(Data section begins)

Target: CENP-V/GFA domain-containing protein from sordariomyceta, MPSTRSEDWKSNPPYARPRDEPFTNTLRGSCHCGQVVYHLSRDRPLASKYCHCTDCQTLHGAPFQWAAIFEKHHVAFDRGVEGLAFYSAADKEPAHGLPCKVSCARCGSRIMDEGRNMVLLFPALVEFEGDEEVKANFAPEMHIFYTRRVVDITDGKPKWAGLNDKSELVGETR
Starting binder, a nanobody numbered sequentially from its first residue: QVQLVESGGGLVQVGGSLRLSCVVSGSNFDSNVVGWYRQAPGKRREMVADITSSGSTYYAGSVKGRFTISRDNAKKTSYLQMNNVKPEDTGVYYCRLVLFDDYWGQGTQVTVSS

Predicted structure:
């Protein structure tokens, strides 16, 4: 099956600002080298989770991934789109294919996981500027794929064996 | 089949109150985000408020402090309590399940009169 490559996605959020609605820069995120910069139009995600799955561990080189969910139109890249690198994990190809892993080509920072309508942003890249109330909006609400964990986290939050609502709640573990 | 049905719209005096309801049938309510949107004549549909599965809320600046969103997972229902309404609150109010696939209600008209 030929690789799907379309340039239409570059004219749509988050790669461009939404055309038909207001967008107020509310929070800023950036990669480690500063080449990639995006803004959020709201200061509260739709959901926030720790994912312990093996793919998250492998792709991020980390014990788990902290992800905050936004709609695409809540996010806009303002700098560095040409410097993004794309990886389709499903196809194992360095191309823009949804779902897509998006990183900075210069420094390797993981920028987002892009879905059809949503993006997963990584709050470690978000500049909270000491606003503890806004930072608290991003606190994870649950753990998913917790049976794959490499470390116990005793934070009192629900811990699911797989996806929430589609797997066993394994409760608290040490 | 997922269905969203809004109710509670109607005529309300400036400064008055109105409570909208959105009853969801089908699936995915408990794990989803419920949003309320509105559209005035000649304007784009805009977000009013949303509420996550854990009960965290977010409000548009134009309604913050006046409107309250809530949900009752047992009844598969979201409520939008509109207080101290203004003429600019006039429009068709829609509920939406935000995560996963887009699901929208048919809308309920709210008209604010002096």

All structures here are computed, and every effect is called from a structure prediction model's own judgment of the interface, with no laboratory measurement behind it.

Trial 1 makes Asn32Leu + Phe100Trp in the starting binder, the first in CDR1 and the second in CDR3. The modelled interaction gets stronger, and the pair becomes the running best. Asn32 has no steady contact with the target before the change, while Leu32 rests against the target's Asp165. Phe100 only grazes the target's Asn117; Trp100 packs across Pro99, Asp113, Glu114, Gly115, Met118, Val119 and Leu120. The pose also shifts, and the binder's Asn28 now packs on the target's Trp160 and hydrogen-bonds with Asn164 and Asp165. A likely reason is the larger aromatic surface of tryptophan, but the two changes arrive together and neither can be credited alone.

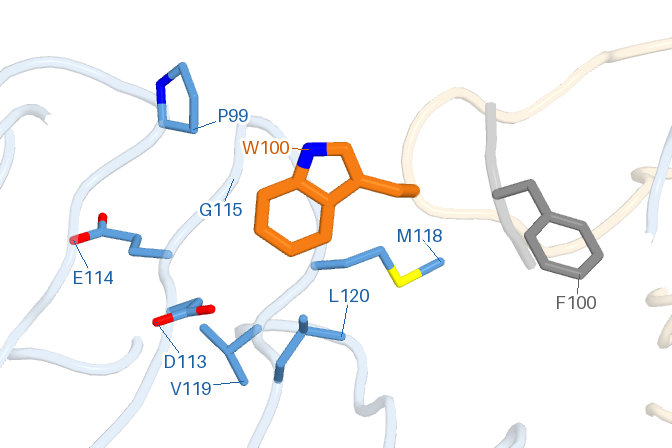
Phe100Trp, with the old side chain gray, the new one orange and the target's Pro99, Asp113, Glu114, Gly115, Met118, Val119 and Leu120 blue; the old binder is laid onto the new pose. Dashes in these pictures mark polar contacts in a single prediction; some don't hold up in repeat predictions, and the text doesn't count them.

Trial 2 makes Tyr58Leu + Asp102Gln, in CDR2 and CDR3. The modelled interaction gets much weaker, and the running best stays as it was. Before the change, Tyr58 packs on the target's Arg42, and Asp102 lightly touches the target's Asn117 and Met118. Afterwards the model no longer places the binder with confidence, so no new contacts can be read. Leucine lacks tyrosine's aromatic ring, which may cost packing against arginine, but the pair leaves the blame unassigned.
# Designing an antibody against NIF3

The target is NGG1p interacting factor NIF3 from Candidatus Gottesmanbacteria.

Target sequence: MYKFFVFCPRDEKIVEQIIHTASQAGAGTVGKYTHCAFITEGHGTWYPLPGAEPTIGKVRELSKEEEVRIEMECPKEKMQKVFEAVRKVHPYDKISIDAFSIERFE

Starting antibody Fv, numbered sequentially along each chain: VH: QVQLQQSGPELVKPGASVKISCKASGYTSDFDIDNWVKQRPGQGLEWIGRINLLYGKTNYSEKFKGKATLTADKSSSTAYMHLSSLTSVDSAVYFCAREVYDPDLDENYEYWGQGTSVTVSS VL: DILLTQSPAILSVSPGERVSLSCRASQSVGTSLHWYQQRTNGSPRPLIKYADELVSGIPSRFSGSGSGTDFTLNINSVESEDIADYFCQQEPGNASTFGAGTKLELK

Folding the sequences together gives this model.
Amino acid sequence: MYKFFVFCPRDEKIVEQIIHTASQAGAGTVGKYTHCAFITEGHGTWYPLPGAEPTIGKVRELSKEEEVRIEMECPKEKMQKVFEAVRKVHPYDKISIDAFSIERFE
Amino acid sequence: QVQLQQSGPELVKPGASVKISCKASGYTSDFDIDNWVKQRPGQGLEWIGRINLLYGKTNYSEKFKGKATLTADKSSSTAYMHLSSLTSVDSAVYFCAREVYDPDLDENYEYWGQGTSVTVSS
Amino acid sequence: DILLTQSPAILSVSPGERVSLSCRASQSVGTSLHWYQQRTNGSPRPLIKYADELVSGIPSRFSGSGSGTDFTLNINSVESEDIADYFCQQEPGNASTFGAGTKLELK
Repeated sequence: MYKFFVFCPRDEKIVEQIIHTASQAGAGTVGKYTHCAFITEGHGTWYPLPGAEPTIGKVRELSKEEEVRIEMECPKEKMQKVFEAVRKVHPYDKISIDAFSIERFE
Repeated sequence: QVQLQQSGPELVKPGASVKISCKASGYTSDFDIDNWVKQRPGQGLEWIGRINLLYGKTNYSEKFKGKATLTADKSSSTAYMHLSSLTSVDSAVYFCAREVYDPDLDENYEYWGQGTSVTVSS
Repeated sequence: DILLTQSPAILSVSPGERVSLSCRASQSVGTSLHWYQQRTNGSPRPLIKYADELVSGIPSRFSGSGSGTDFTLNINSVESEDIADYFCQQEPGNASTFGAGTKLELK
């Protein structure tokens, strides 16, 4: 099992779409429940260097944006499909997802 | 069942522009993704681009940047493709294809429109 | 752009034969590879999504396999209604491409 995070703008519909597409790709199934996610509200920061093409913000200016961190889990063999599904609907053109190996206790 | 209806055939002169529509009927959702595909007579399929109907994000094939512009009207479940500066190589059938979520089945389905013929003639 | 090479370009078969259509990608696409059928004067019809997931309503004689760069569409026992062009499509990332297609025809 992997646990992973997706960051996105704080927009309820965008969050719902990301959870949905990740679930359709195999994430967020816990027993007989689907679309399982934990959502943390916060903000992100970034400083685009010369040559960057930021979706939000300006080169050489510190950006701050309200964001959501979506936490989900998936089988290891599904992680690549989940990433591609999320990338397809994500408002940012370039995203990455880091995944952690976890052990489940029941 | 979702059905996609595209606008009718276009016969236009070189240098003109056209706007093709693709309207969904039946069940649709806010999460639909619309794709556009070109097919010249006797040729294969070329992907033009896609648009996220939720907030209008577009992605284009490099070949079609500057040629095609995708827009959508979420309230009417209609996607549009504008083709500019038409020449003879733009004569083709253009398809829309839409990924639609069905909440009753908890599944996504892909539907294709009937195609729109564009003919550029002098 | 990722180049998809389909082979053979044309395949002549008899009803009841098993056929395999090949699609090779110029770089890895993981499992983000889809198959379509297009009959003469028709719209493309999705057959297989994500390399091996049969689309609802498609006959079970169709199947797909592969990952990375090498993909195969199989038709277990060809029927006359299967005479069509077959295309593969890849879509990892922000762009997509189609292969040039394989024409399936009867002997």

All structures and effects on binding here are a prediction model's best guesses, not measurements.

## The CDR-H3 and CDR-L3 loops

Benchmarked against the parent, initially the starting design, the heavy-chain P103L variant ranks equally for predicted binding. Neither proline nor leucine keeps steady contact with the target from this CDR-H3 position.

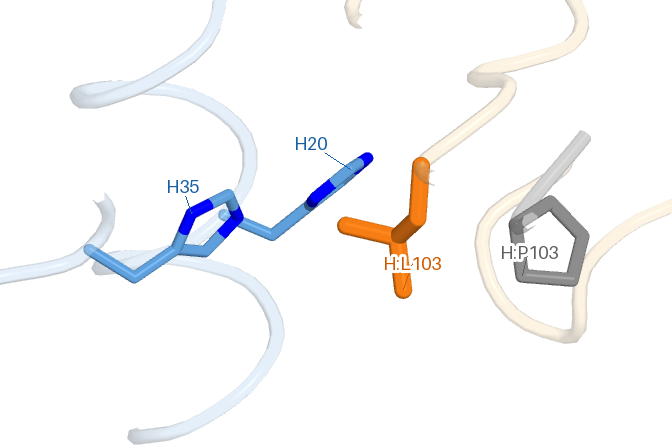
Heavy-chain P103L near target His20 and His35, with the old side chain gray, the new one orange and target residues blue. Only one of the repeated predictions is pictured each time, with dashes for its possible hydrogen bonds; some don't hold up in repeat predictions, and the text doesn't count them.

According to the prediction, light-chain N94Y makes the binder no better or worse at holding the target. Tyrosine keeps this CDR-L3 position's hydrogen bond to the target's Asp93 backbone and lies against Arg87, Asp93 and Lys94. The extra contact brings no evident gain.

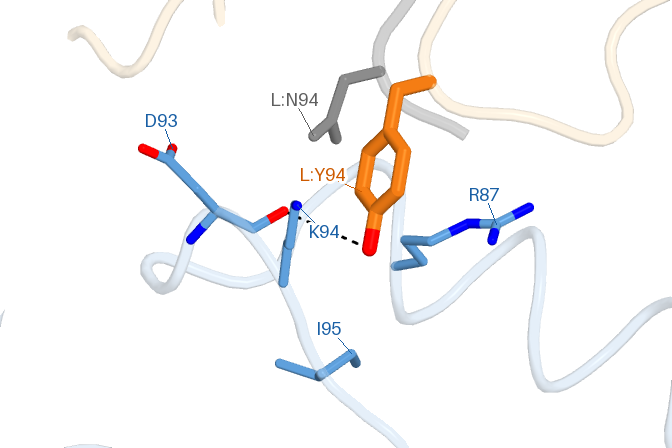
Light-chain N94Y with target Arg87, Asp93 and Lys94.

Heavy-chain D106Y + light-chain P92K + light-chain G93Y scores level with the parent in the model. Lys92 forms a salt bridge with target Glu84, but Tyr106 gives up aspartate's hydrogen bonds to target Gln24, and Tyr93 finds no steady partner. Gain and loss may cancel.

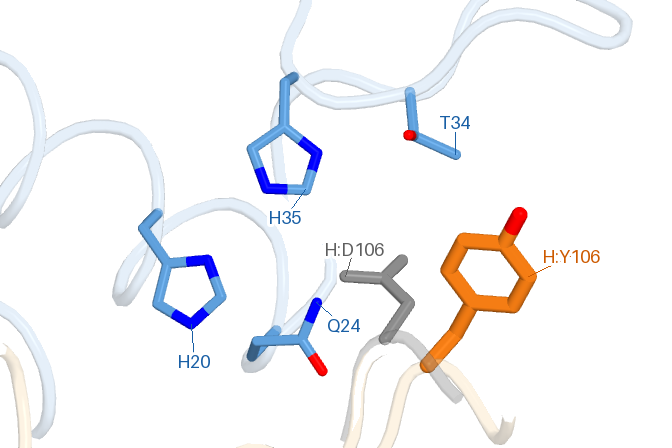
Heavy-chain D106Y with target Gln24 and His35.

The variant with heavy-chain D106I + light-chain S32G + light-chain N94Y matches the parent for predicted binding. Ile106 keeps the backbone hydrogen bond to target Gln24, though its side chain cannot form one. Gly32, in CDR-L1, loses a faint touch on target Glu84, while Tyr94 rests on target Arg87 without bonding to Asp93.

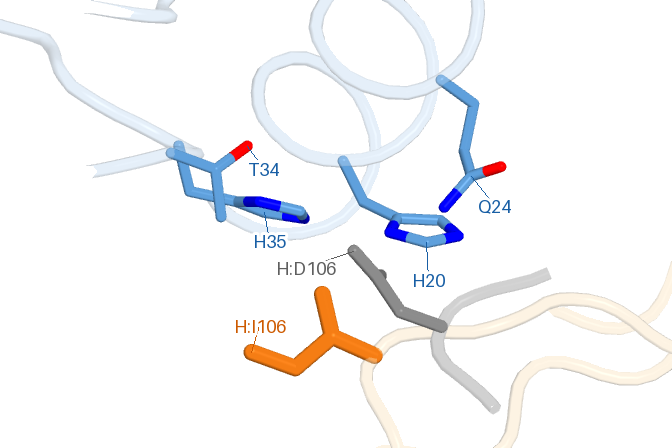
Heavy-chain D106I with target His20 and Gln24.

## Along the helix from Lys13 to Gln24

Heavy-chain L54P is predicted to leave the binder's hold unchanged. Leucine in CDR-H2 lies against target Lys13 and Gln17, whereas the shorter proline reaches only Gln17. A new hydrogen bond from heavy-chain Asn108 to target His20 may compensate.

(Data section ends)

_Task directions:_
Find the string "binding" in the entries above. Copy each line where it occurs.

_Problem solution:_
All structures and effects on binding here are a prediction model's best guesses, not measurements.
Benchmarked against the parent, initially the starting design, the heavy-chain P103L variant ranks equally for predicted binding. Neither proline nor leucine keeps steady contact with the target from this CDR-H3 position.
The variant with heavy-chain D106I + light-chain S32G + light-chain N94Y matches the parent for predicted binding. Ile106 keeps the backbone hydrogen bond to target Gln24, though its side chain cannot form one. Gly32, in CDR-L1, loses a faint touch on target Glu84, while Tyr94 rests on target Arg87 without bonding to Asp93.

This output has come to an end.